Quality of food that is sold as an ingredient matters most.
QUOTE(Al Dente @ Mar 13 2007, 10:51 AM)

What is your definition of "local"?
Mine is Pennsylvania, Virginia & Maryland.
A report may have been posted on the Pollan/Mackey thread at eGullet--I'm not sure--but at one point during the height of the growing season I went down to the Glover/G'town WFM and counted just how many local foods there were in the produce section around the time the company announced a campaign to supply more locally grown foods to the consumer.
This was a period when the so-called "Supermarket Pastorale" was joined by a "Carte du Jour" look: small hand-chalked smudgy blackboards w the words "Locally Grown in Maryland Swiss Chard" replacing the mechanically reproduced signs with names and prices in uniform font. A very, very small portion of the items sold were local. A major portion of local items were mushrooms from PA, the state that, from what I understand, is the California of funghi farming.
The situation is complicated and I am curious to see what developments take place in the next few years. Greater autonomy given not just to the huge regions of WFM, but to individual stores would help, but you also have to have local, knowledgeable and committed employees to restore a flexible Backdoor Policy.
I prefer my oranges to come from Sicily, Israel, South Africa, Florida or California. The fava beans that come from afar tend to be in better shape than the local organic ones, though I just don't remember any quite as gorgeous and healthy (vs. healthful) as those offered in other countries where they're not a novelty. I'd buy cardoons at the supermarket flown in from California for sure.
In general, I find that the quality of many vegetables does not suffer from long transport, though for the life of me I can't understand why the strangely bulbous bell peppers from Holland are in the store, selling anywhere between $5 to $7 a pound when there are bright red peppers at the farmers market. I just prefer to support small farms in the area. I also find a tender head of lettuce picked less than 24 hours superior to shipped ones that get water-logged under regularly timed streams of "mist".

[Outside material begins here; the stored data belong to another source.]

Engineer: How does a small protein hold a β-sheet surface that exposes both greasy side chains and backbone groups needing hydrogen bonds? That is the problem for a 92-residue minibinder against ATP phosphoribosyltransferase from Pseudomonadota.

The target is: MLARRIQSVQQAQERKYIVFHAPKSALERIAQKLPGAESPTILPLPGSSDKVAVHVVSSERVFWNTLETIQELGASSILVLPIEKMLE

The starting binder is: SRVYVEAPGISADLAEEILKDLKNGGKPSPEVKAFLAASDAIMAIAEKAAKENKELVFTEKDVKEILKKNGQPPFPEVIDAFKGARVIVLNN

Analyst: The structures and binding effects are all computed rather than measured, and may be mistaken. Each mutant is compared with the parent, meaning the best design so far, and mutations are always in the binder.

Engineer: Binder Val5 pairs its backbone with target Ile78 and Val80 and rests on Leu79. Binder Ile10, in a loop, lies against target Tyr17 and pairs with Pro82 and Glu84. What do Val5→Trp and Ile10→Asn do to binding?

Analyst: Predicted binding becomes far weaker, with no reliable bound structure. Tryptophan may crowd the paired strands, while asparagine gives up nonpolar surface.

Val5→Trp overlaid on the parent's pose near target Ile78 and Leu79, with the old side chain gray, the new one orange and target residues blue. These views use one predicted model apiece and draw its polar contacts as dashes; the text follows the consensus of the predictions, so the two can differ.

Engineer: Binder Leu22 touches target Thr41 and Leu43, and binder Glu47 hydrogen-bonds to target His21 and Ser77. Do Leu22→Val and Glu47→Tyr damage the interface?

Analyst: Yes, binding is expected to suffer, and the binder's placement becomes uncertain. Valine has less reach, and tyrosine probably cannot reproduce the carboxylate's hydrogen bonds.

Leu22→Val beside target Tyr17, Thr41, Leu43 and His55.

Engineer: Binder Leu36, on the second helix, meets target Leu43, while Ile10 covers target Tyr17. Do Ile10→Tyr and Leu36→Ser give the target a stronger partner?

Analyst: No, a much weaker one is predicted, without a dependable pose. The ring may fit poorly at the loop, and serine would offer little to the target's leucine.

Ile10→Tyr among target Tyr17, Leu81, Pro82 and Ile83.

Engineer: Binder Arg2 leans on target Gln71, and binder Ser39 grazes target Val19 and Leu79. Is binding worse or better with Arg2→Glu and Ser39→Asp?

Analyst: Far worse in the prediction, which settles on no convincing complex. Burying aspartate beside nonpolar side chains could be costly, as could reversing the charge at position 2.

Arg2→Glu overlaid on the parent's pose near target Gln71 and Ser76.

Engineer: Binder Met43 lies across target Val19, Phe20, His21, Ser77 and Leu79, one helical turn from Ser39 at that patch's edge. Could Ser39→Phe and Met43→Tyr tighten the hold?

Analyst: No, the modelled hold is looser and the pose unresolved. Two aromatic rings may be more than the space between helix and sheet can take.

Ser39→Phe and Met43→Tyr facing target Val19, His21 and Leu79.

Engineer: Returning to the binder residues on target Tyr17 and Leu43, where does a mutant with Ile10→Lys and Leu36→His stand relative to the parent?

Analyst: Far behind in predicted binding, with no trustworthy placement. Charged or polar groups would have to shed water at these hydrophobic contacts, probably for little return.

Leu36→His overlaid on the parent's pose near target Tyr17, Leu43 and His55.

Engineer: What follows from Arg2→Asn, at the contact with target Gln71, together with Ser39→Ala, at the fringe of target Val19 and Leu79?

Green beans and eggplant are two plants we treat as vegetables that are really far superior at the market. Okra, too.
However, it's really fruit that suffers from being picked unripe, treated, shipped long distances, etc. In this case, it's not just a matter of local vs. shipped. It's a matter of eating seasonal fruit. I don't understand why a place like WFM encourages its customers to buy huge, expensive organic tomatoes in February and March along with plums, peaches and the one kind of strawberry that large farms produce with swollen, hollow, white cottony centers.

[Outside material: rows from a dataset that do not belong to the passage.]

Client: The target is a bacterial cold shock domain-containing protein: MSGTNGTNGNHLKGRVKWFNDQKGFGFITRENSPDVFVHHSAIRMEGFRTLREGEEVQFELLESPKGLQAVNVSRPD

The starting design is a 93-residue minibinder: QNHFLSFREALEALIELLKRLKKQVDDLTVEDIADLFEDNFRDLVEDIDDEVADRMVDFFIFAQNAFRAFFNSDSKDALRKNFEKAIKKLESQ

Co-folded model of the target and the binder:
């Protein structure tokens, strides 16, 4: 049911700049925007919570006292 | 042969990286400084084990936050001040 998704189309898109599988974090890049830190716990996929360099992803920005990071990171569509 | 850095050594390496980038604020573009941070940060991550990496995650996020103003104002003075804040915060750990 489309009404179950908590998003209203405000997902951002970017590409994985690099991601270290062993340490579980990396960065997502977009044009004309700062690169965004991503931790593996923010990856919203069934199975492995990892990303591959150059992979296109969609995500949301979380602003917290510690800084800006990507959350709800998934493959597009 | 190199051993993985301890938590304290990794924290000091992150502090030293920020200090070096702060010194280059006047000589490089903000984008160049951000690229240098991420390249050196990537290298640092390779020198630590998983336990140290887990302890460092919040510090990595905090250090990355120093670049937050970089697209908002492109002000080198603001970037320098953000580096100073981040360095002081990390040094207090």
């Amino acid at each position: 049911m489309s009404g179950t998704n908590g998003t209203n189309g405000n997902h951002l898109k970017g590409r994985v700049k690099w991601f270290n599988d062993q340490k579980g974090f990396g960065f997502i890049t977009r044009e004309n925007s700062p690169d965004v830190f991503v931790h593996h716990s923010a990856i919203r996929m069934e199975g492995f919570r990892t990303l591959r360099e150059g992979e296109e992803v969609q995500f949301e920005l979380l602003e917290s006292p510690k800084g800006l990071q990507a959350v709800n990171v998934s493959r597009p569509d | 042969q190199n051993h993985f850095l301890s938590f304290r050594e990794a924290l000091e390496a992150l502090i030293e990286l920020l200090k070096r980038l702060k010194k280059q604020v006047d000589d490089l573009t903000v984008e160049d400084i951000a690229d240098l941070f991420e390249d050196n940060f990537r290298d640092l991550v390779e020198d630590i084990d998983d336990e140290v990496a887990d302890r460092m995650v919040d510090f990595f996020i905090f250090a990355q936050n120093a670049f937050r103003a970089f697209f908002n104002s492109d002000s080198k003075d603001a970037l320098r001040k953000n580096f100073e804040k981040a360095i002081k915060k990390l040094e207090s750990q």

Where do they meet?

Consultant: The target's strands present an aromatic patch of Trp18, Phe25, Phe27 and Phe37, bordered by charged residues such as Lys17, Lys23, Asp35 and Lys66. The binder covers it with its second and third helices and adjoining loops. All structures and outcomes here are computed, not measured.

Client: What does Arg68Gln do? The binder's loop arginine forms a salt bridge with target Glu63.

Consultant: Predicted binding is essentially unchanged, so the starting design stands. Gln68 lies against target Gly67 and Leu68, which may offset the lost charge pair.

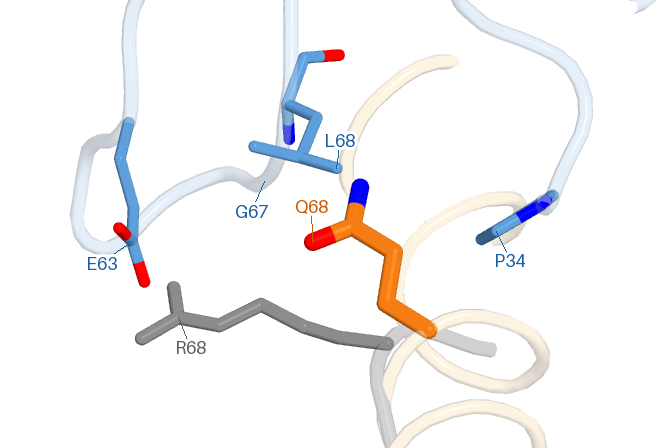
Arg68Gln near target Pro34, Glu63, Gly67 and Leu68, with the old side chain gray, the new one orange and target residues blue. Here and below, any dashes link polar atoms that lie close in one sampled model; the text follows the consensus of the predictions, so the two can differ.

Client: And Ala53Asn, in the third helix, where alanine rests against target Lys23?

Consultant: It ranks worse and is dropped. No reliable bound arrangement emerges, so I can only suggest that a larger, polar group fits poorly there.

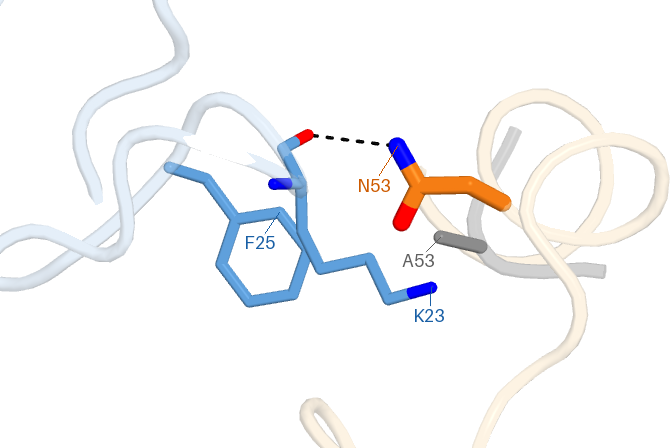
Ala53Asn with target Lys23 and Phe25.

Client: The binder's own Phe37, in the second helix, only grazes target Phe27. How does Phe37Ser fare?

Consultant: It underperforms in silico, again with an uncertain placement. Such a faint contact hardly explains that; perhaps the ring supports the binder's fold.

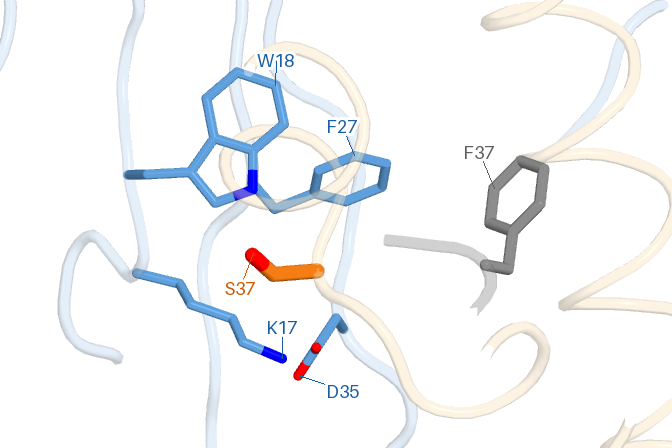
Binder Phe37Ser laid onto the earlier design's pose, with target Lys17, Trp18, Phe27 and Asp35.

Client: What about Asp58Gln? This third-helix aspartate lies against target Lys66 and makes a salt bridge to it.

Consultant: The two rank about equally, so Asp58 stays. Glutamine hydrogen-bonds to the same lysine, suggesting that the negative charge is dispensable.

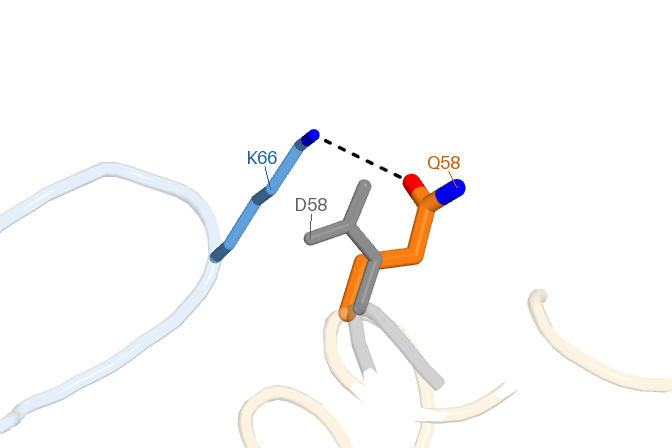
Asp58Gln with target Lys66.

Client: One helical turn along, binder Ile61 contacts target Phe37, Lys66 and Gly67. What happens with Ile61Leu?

If the company continues to maintain that principles govern the food it offers to shoppers, then seasonality ought to be stressed.
I also prefer my food whole: unpeeled carrots in the size that they were when they came out of the earth. Unbagged heads of escarole. Whole chickens less expensive than cut-up pieces as they used to be back in the day. Fish cut into fillets or steaks, but unmarinated and unstuffed. Don't let trend towards satisfying the non-cook compromise the options provided to shoppers who like to prep what they subject to heat.